▸ **What this task involves**:
Lines with "surface": state how many there are in the records below, and nothing else.

(Data records)
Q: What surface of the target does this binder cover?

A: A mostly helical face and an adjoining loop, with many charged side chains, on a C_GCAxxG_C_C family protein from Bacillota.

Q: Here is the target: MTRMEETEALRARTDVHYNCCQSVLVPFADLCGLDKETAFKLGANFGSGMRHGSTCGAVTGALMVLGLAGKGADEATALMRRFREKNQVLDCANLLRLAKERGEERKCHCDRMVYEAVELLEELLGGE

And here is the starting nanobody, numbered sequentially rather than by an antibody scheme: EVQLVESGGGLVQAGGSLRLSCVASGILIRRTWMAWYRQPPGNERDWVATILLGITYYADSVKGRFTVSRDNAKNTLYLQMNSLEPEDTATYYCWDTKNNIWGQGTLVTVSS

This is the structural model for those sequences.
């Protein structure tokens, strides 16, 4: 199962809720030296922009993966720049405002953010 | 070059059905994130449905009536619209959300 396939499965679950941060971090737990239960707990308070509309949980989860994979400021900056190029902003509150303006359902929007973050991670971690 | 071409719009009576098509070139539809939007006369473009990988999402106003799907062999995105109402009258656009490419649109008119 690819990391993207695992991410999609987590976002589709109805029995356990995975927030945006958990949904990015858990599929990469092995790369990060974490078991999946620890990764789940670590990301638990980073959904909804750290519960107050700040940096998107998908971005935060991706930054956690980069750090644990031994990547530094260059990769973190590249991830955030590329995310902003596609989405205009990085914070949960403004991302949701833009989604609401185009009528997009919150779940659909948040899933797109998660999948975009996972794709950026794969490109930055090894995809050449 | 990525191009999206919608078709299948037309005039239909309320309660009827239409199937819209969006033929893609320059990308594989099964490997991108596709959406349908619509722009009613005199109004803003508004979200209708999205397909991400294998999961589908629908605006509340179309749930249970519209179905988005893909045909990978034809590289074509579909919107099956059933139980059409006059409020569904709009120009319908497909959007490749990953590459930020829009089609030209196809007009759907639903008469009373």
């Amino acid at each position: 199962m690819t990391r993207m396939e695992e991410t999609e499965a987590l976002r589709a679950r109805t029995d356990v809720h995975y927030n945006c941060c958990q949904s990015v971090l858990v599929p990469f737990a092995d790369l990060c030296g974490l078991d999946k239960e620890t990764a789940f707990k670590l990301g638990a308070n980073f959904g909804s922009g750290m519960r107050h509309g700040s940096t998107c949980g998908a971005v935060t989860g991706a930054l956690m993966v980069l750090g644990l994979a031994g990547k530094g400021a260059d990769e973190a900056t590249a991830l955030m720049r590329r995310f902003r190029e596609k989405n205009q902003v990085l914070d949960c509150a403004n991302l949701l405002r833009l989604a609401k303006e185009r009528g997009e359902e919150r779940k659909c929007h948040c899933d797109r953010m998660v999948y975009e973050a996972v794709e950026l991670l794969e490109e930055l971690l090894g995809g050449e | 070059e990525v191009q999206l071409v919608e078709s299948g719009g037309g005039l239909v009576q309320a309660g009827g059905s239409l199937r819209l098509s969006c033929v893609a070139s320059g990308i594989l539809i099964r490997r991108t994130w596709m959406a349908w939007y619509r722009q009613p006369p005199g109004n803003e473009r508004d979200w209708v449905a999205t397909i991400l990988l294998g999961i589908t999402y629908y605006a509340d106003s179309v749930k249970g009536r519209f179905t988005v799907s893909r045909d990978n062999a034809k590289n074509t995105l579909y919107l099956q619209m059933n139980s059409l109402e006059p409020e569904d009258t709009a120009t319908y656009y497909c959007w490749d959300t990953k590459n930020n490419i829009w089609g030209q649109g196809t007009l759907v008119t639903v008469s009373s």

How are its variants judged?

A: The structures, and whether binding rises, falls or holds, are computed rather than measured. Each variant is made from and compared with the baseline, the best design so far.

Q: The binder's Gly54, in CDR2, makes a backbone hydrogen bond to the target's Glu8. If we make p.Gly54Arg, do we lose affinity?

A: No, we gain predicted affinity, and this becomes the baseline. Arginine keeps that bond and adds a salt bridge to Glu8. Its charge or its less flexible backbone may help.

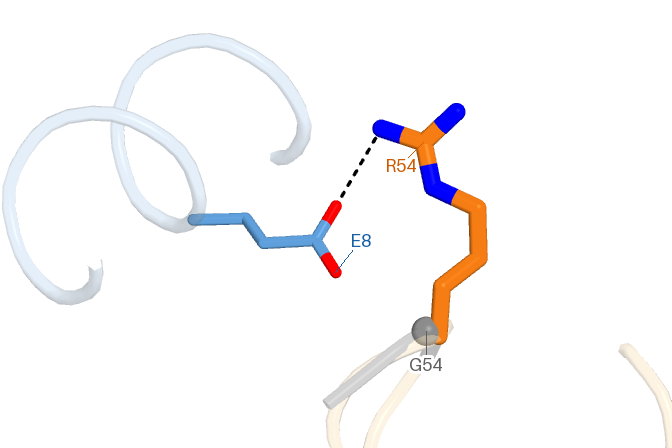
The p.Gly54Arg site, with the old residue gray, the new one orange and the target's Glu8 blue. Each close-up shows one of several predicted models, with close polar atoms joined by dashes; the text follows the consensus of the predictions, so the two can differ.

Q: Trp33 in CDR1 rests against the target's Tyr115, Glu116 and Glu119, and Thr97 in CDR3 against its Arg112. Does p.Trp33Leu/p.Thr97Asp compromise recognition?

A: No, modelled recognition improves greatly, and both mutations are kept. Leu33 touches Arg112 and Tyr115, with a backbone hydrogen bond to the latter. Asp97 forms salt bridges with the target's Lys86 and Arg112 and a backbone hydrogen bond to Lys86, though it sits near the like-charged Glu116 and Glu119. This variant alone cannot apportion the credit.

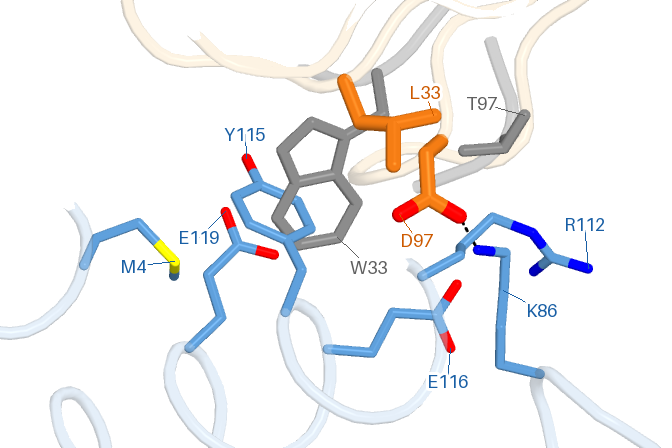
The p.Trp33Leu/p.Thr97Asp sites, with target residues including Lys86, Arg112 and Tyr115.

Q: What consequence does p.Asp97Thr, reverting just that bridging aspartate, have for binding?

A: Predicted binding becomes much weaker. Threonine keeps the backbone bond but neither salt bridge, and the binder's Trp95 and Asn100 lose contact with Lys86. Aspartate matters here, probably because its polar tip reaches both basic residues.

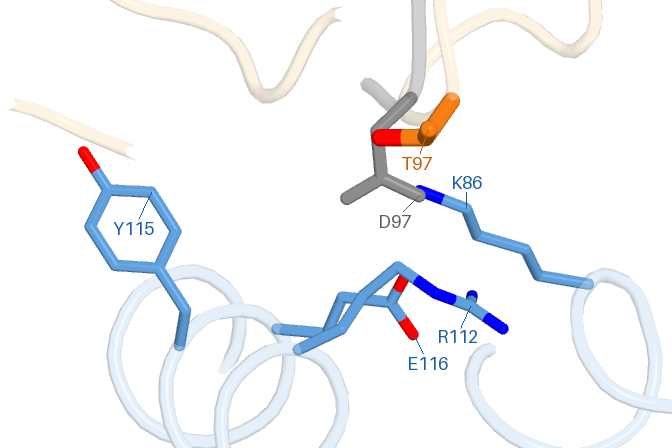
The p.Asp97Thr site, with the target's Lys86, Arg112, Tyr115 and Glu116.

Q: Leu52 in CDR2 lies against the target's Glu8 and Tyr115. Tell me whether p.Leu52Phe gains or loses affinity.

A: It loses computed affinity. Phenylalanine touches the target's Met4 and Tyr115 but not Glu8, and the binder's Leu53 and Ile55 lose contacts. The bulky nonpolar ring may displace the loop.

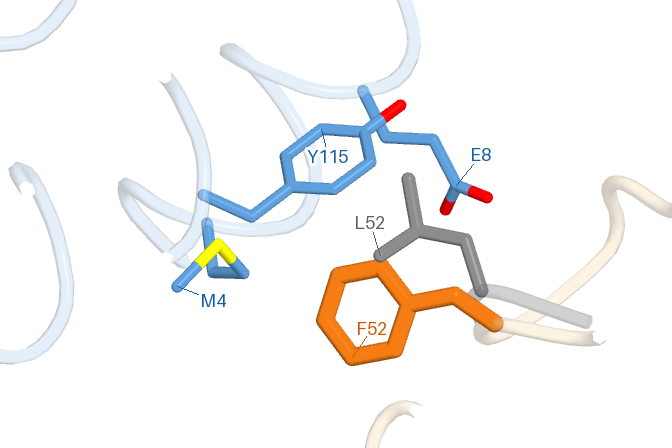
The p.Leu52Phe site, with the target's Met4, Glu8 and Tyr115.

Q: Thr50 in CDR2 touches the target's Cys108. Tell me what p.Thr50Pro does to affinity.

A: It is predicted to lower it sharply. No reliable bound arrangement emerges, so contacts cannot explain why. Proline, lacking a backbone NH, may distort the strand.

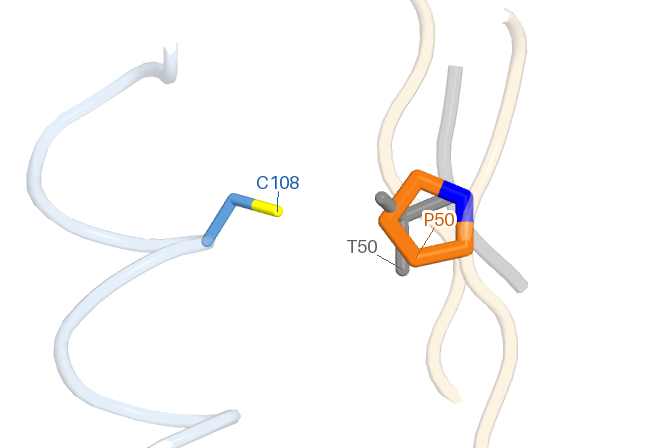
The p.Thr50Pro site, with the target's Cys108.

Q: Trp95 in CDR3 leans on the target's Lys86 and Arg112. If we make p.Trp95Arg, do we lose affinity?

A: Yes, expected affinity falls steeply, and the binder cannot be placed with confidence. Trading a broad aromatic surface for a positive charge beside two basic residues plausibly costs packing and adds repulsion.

▸ **Answer to the exercise**:
2